John Wiley & Sons Inc., New York, 1966). In the semi-continuous feed process, the prior art recommends that a defined, finely divided seed polymer dispersion be placed in the polymerization vessel and then the monomers polymerized in the presence of the seed latex. Here, the seed polymer particles act as "polymerization nuclei" and decouple the polymer particle formation and the polymer particle growth. During the emulsion polymerization, further seed latex can be added directly to the polymerization reactor. As a result, wide size distributions of the polymer particles are achieved, which are often desirable in particular in polymer dispersions with a high solids content (cf., for example, DE-A 4213965). Instead of adding a defined seed latex, it can also be generated in situ. For this purpose, for example, a subset of the monomers used for the polymerization and the radical initiator are initially introduced together with a subset or the total amount of the emulsifier and heated to the reaction temperature, a relatively finely divided polymer seed being formed. The actual polymerization is then carried out in the same polymerization vessel using the feed process (see also DE-A 4213965).

The dispersion polymers are advantageously prepared by free-radically initiated aqueous emulsion polymerization at a reaction temperature in the range from 0 to 170 ° C., but temperatures from 70 to 120 ° C. and in particular 80 to 100 ° C. are particularly preferred.
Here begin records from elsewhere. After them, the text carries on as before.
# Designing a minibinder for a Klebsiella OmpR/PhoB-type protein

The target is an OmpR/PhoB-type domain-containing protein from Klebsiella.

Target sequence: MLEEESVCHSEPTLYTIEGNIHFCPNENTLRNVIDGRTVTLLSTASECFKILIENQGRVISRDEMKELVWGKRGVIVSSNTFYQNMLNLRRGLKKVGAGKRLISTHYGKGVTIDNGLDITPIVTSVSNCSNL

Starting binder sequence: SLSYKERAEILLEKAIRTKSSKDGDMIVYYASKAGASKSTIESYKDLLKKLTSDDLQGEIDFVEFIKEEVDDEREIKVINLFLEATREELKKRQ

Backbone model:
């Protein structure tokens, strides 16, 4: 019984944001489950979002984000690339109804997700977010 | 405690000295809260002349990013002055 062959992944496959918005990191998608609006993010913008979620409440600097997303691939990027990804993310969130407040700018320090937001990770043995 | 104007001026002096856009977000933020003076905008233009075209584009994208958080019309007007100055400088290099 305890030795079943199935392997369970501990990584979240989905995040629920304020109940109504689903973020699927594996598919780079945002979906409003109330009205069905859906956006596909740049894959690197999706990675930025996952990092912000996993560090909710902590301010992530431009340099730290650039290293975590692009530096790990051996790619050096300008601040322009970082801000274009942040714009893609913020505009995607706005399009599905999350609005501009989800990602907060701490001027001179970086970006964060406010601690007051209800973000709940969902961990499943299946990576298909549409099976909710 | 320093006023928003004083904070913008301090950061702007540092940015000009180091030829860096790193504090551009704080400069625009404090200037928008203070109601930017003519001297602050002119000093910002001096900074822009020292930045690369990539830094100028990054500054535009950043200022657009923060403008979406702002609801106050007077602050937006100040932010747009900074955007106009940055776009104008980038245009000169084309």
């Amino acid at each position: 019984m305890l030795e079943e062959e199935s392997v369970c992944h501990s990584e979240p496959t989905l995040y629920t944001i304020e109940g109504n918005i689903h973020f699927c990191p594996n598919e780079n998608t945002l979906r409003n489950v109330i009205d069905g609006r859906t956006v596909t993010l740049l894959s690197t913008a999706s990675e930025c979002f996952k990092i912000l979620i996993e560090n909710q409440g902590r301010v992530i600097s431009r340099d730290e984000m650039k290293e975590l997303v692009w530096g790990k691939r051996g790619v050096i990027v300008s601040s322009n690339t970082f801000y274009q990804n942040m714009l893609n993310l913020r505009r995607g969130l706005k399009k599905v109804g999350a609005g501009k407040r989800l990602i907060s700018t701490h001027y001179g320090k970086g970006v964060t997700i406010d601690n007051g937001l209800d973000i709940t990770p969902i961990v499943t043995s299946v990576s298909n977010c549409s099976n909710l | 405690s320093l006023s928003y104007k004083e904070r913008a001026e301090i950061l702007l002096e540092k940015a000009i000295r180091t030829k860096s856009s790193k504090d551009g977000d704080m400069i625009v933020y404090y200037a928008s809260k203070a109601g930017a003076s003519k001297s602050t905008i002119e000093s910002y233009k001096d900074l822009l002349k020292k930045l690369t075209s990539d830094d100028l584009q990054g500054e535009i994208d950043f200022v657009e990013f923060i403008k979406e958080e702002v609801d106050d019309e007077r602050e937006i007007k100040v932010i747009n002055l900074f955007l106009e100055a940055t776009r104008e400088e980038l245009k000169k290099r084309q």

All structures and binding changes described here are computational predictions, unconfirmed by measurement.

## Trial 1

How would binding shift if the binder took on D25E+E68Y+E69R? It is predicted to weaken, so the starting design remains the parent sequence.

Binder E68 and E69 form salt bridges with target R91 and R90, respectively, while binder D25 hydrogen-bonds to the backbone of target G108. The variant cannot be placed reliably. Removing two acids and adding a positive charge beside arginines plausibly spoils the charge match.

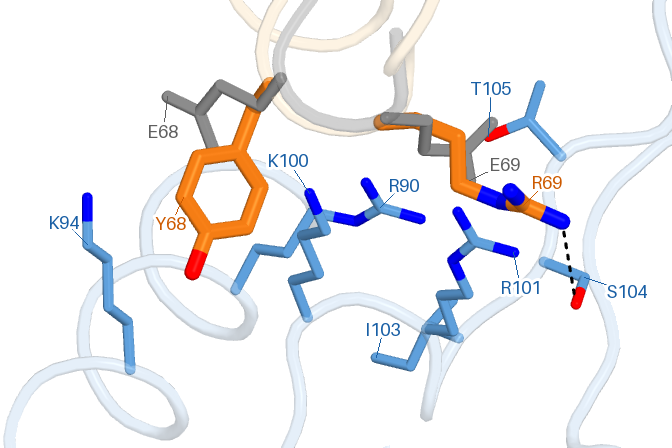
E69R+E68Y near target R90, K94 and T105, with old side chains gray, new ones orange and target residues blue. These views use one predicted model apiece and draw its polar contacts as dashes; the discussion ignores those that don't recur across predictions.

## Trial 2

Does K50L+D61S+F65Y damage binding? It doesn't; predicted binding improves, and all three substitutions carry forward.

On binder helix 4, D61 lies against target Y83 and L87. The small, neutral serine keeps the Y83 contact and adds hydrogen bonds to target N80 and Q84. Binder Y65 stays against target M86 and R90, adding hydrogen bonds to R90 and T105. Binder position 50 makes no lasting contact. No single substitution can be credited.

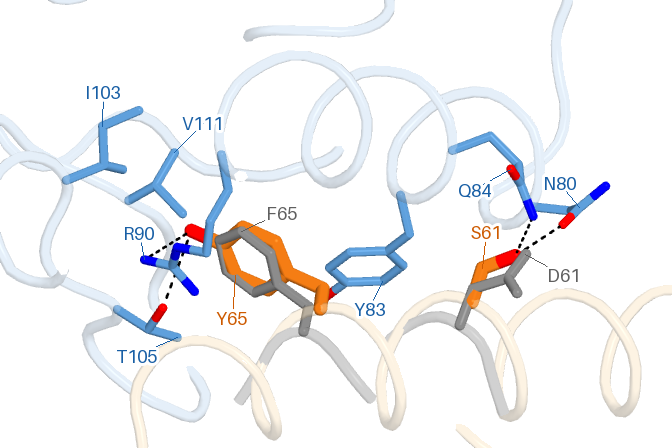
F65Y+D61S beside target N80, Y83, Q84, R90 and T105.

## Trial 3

The radical aqueous emulsion polymerization can be carried out at a pressure of less than, equal to or greater than 1 atm (absolute). Volatile monomers such as ethylene, butadiene or vinyl chloride are preferably polymerized under elevated pressure. The pressure can be 1, 2, 1, 5, 2, 5, 10, 15 bar (Overpressure) or even higher values. If emulsion polymerizations are carried out under reduced pressure, pressures of 950 mbar, often 900 mbar and often 850 mbar (absolute) are set. The radical aqueous emulsion polymerization is advantageously carried out at 1 atm (= atmospheric pressure = 1.013 bar absolute) under an inert gas atmosphere, such as, for example, under nitrogen or argon.
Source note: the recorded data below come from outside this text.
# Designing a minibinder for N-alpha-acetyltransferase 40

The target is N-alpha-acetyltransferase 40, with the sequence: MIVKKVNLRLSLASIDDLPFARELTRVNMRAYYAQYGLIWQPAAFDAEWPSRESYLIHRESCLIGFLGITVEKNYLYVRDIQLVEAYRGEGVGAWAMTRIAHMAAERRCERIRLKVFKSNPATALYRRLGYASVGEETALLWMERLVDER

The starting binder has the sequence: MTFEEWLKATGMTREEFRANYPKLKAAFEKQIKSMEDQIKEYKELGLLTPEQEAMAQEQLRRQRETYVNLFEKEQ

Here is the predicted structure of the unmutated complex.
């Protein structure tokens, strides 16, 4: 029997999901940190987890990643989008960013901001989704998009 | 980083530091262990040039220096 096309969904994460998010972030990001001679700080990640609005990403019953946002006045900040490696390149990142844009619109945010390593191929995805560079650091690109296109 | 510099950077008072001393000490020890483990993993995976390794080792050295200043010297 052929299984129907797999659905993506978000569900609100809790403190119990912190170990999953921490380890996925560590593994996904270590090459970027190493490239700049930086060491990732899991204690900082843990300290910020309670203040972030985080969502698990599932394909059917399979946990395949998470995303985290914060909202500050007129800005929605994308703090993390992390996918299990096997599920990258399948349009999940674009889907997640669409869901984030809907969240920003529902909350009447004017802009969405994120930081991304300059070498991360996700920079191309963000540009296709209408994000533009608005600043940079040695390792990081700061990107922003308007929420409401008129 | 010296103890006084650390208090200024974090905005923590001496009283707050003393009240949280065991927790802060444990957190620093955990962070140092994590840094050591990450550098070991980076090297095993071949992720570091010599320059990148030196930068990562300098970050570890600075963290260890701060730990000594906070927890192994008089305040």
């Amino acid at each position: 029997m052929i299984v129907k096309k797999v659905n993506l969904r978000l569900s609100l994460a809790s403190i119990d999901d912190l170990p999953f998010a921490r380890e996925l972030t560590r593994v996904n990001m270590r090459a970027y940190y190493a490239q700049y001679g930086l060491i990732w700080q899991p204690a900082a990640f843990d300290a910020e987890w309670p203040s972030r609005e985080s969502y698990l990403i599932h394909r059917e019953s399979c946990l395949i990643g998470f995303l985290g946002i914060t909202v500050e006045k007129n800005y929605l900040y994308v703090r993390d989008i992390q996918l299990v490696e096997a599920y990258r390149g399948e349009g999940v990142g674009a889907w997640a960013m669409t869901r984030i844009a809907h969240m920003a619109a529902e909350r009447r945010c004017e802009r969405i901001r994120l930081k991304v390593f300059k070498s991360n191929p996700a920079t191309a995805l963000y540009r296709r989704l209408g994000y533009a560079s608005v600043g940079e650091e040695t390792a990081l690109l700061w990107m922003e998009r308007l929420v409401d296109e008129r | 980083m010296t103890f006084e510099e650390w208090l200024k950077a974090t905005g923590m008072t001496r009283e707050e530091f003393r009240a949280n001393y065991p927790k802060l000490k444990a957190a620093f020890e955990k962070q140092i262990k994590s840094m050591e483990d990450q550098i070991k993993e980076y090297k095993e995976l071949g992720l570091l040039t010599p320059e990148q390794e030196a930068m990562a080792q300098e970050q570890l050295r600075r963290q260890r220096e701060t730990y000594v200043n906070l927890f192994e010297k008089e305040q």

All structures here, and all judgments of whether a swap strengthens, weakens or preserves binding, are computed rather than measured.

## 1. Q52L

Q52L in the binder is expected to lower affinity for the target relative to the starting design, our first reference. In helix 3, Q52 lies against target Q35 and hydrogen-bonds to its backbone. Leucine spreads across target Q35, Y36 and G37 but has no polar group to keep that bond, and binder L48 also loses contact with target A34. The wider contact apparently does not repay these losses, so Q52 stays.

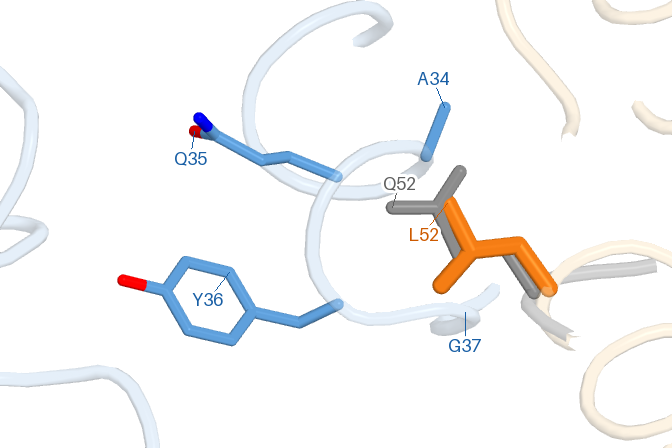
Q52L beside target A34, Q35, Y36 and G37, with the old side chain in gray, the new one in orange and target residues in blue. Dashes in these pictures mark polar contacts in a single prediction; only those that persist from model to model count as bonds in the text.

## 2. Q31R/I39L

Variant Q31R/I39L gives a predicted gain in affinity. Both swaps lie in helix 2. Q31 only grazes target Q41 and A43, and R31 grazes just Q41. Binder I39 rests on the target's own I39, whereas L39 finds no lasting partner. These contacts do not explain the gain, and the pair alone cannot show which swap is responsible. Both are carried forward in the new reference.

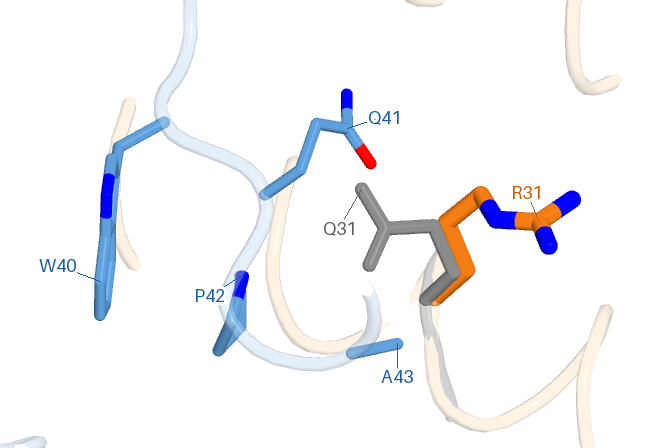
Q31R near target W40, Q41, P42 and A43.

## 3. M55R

Aqueous polyurethane dispersions consist of polyurethane polymers or polyurethane-polyurea polymers, which are accessible through polyaddition reactions of polyols, polyisocyanates and polyamines. Polyurethane prepolymers are first produced from the polyols and the polyisocyanates, which are then dispersed in the aqueous phase and chain-extended with polyamines to form the polyurethane-polyurea polymers. The polyurethane polymers also contain a sufficient amount of hydrophilic groups, which ensure stabilization in the aqueous phase. These hydrophilic groups are anionic, cationic or non-ionic groups. Polyurethane dispersions are two-phase systems that consist of micelles with polyurethane polymers and an aqueous phase. When the polyurethane dispersions are dried, the micelles coalesce or fuse and the polyurethane polymers film or film.

At least one of components A and / or B also contains a filler with a Mohs hardness of at least 5, in particular at least 6. The Mohs hardness is a relative hardness value of minerals. The Mohs hardness covers a range from 1 to 10 on an ordinal scale. Each mineral classified on this scale scratches the previous one and is scratched by the subsequent ones. The specified Shore hardness is important in order to achieve sufficiently strong and resilient connections for hard adhesive joints and chemical anchoring. Suitably the filler is e.g. selected from sand, corundum, gravel, stone powder, glass powder, glass balls, hollow glass balls, glass fibers, metal fibers and pyrogenic silicon dioxide. , The filler preferably has a weight-average particle size of 1 pm to 100 pm, in particular 5 pm to 50 pm.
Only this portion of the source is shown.